Практикующим эзотериком был и Борис Поплавский, начавший писать стихи в России и состоявшийся как один из самых ярких поэтов русской эмиграции первой волны. Но практическим оккультизмом он не ограничивался. Поплавский был широко образован в философии и религиоведении, и размышления о мистике есть во всех его текстах, в том числе дневниковых. Интересно, что в каббале он находил тот алгоритм, который считал значимым для себя и своих современников. Константин Бурмистров приводит отрывок из статьи 1930 года «Об осуждении и антисоциальности», в которой Поплавский пишет о самой возможности существования русской литературы в изгнании: «Литература возможна для нас сейчас лишь как род аскезы и духовиденья, исповеди и суда, хотя на этом пути ей, может быть, придется превратиться из печатной в рукописную, подобно средневековой Каббале».
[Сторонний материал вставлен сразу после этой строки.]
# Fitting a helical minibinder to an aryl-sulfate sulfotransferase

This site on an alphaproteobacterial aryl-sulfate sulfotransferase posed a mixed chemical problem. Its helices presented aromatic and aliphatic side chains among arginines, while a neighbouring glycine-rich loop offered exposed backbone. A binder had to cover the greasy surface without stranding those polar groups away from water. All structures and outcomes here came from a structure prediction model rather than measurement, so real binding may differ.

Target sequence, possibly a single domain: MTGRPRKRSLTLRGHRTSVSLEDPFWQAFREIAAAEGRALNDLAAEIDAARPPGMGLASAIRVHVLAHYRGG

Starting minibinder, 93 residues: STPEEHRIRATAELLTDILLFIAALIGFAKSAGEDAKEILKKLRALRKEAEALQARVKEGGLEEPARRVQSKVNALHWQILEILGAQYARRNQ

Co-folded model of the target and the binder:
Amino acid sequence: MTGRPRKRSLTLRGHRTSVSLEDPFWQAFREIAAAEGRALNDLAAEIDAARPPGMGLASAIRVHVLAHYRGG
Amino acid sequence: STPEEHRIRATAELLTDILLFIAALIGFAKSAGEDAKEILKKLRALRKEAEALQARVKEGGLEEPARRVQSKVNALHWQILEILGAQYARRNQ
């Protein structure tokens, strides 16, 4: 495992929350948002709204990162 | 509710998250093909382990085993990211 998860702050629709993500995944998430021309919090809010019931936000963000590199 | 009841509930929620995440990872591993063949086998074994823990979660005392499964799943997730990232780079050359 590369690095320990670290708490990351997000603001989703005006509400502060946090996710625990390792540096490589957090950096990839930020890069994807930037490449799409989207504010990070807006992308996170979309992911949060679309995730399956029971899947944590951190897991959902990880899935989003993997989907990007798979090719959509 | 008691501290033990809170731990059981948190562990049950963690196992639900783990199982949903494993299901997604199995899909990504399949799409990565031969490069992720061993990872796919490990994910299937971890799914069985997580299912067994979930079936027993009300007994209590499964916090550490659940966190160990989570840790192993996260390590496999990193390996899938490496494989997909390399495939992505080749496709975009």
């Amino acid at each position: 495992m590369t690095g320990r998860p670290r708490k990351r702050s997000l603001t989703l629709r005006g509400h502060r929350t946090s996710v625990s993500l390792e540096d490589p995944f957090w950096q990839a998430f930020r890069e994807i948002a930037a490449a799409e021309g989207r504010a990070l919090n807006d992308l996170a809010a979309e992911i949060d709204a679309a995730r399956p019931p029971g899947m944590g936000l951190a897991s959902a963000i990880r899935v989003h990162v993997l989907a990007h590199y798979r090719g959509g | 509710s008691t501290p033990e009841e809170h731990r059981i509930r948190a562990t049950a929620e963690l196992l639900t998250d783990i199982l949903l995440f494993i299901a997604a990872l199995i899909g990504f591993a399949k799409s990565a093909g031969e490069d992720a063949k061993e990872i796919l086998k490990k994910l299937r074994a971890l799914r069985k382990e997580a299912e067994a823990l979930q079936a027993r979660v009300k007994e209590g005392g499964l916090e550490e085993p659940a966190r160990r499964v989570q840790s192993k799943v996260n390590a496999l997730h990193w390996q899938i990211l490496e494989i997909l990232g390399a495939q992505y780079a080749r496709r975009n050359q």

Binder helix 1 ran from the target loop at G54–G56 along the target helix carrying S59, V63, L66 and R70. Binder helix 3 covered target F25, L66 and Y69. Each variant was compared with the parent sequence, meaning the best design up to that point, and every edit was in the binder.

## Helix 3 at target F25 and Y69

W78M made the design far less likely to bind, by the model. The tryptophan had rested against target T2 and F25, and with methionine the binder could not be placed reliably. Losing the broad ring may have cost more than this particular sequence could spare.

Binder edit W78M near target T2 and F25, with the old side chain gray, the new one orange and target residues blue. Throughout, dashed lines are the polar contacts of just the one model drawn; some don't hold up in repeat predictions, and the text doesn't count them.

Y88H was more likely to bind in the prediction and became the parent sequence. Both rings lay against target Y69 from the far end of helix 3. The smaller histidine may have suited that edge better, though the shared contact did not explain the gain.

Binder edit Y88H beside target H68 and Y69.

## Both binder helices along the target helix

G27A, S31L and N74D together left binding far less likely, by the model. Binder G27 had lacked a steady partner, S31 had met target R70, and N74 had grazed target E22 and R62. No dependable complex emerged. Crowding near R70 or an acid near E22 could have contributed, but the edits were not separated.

Называя свою работу над книгой «В поисках Зефиреи» археологическими раскопками, Константин Бурмистров оговаривается, что он прорыл лишь одну траншею, так как лично ему важно было рассмотреть интерес к каббале как тайному учению «именно у этих авторов, понять их мысли, чувства, как это бывает с близкими людьми». Но для него очевидно, что схожее исследование может быть связано с немалым числом значимых писателей, и не только писателей, ХХ века. Книга «В поисках Зефиреи» - яркое свидетельство того, как продуктивен может быть подобный научный интерес.